于是,伸手握住欧阳震的脉搏,静听了片刻,然后松开了他的手,回答道:“没事,一切正常,应该就是脸上的一点皮肉之伤!”我给他处理下伤口,涂上些药,然后包扎起来,便没事了。
欧阳震使劲摇晃着脑袋,又是嘞嘞起来,琴啸天听不清楚他想说什么,他应该是不想让郎中包扎伤口。
郎中给他处理好伤口后,还是把欧阳震的嘴给他包扎好,才对琴啸天说道:“这位小师傅,过了两个时辰,你把他取下吧!”
这样也方便他的饮食,这仅是点小伤,一两天时间就没事了,我查看过,他脸上的骨骼没有损伤,请你们放心!

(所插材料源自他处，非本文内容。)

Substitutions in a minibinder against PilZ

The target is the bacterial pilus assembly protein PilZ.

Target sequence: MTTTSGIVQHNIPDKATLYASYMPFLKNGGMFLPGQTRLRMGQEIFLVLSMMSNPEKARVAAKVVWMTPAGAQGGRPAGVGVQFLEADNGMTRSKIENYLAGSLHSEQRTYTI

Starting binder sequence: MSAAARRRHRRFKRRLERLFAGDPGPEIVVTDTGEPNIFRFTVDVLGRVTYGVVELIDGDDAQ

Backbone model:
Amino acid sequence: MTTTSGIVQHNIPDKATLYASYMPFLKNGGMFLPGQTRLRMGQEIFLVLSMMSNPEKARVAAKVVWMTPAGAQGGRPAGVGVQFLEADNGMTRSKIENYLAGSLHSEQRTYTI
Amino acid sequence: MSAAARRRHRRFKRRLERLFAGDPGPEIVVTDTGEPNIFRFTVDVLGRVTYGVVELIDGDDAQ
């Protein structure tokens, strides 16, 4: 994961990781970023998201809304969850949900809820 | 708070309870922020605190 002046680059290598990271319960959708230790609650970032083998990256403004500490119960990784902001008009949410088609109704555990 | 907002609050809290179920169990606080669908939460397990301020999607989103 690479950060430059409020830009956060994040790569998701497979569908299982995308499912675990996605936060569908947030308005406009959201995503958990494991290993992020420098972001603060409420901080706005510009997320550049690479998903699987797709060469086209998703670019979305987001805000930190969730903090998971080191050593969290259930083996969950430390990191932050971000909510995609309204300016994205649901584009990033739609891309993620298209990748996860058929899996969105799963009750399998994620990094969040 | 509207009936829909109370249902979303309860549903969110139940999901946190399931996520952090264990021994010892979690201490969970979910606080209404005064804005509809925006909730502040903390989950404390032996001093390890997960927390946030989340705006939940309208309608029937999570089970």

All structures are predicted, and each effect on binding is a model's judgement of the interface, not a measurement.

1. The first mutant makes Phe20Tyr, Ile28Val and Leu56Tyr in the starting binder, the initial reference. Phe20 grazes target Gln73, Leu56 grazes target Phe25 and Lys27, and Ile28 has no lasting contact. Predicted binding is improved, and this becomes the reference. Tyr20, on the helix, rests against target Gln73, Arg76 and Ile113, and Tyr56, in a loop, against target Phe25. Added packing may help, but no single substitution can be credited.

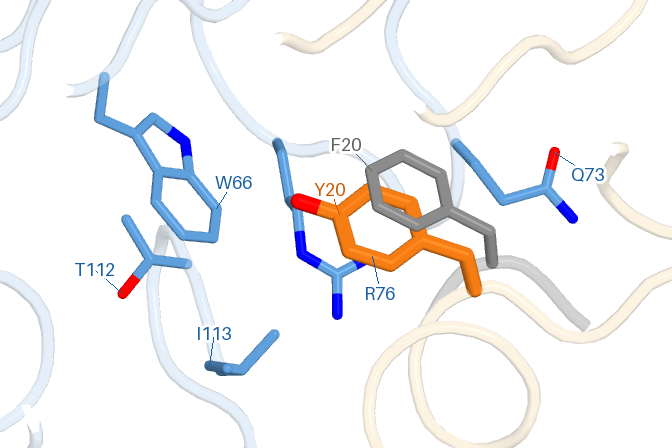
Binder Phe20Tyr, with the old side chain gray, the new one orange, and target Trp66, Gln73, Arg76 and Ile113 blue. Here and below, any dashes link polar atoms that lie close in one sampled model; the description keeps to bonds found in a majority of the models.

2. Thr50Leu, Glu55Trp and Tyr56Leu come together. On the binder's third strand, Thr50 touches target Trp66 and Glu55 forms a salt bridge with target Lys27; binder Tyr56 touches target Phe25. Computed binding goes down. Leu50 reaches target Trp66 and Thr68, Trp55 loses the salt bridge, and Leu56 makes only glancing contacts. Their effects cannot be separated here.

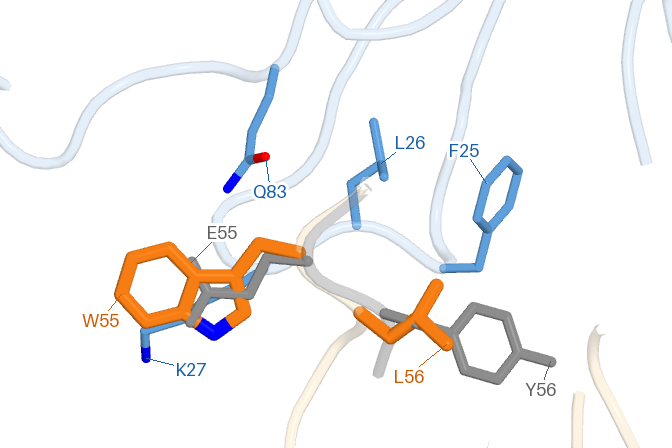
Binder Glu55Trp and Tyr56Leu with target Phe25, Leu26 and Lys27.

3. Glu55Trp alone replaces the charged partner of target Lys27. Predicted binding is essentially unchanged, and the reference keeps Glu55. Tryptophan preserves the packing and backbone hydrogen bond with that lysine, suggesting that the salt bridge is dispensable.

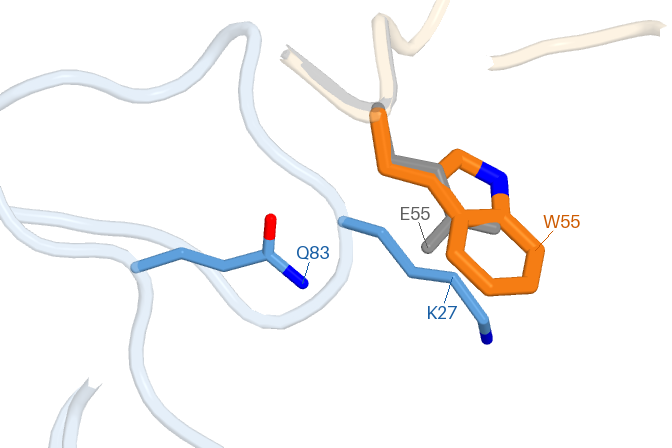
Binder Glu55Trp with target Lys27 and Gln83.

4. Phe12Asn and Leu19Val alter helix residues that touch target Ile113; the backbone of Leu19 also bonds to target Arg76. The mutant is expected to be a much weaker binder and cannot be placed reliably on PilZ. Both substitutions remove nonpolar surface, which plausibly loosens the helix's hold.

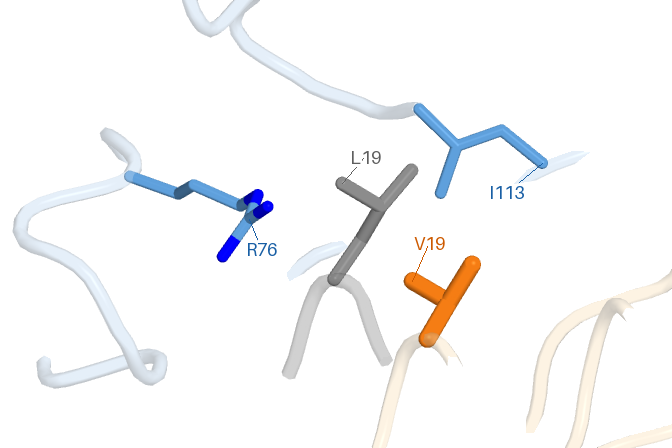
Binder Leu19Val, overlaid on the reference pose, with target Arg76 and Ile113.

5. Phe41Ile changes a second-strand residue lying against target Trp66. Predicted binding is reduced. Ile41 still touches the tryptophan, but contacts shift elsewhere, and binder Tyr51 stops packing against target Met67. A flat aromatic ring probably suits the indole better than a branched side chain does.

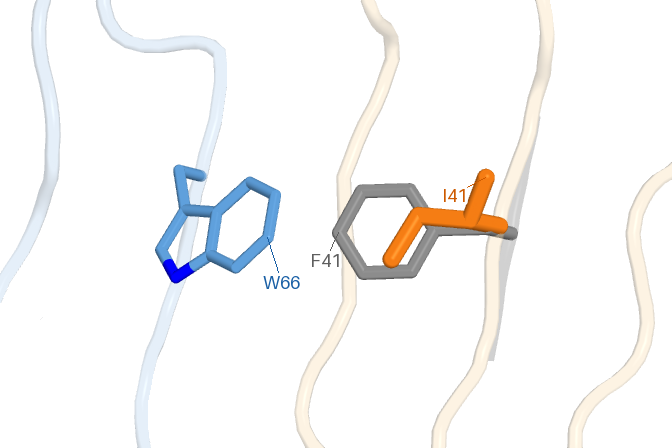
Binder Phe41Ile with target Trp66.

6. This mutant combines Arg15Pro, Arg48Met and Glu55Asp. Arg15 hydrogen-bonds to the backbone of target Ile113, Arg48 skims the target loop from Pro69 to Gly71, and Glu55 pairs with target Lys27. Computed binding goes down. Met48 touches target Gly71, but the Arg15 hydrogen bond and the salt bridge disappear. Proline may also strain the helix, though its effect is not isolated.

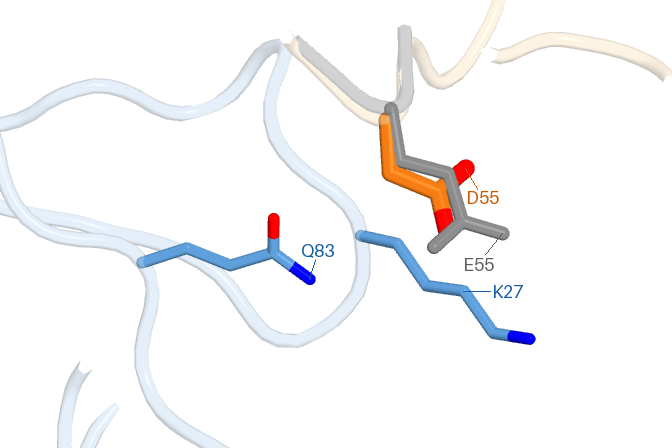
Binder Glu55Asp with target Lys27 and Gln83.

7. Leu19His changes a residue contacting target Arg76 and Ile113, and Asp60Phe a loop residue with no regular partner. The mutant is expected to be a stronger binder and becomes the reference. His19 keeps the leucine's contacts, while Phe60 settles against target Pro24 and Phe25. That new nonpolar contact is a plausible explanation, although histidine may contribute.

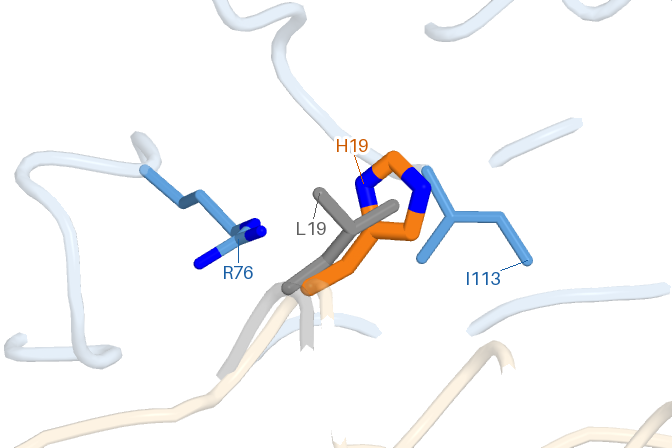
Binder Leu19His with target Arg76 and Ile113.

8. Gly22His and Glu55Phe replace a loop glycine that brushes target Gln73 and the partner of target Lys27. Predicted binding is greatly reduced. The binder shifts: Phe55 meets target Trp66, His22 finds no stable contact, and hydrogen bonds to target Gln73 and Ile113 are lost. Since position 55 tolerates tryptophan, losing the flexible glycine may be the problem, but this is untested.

大汉和妇人在一阵唏嘘声中,心情才有些定了下来。琴啸天侧脸望向他,“这事就算解决好了吗?”我是沐浴宗的副宗主,暂且不与你计较这事,但你得识相点!
“是,我向你们道歉!”大汉一弯身子,对着琴啸天等人深深一躬,对不住各位师傅了。
琴啸天挥了挥手,“不是给我道歉,给他吧!”
怎么说,这里离沐浴宗就二十里路,你应该知晓沐浴宗弟子吧,真正为难你的话,你也担当不起这个责任。如果传出去,可真丢沐浴宗修仙弟子的脸!老者见琴啸天是沐浴宗弟子,仅从他们的道袍打扮来看,就已经明白了几分,对他们表示深深的敬畏。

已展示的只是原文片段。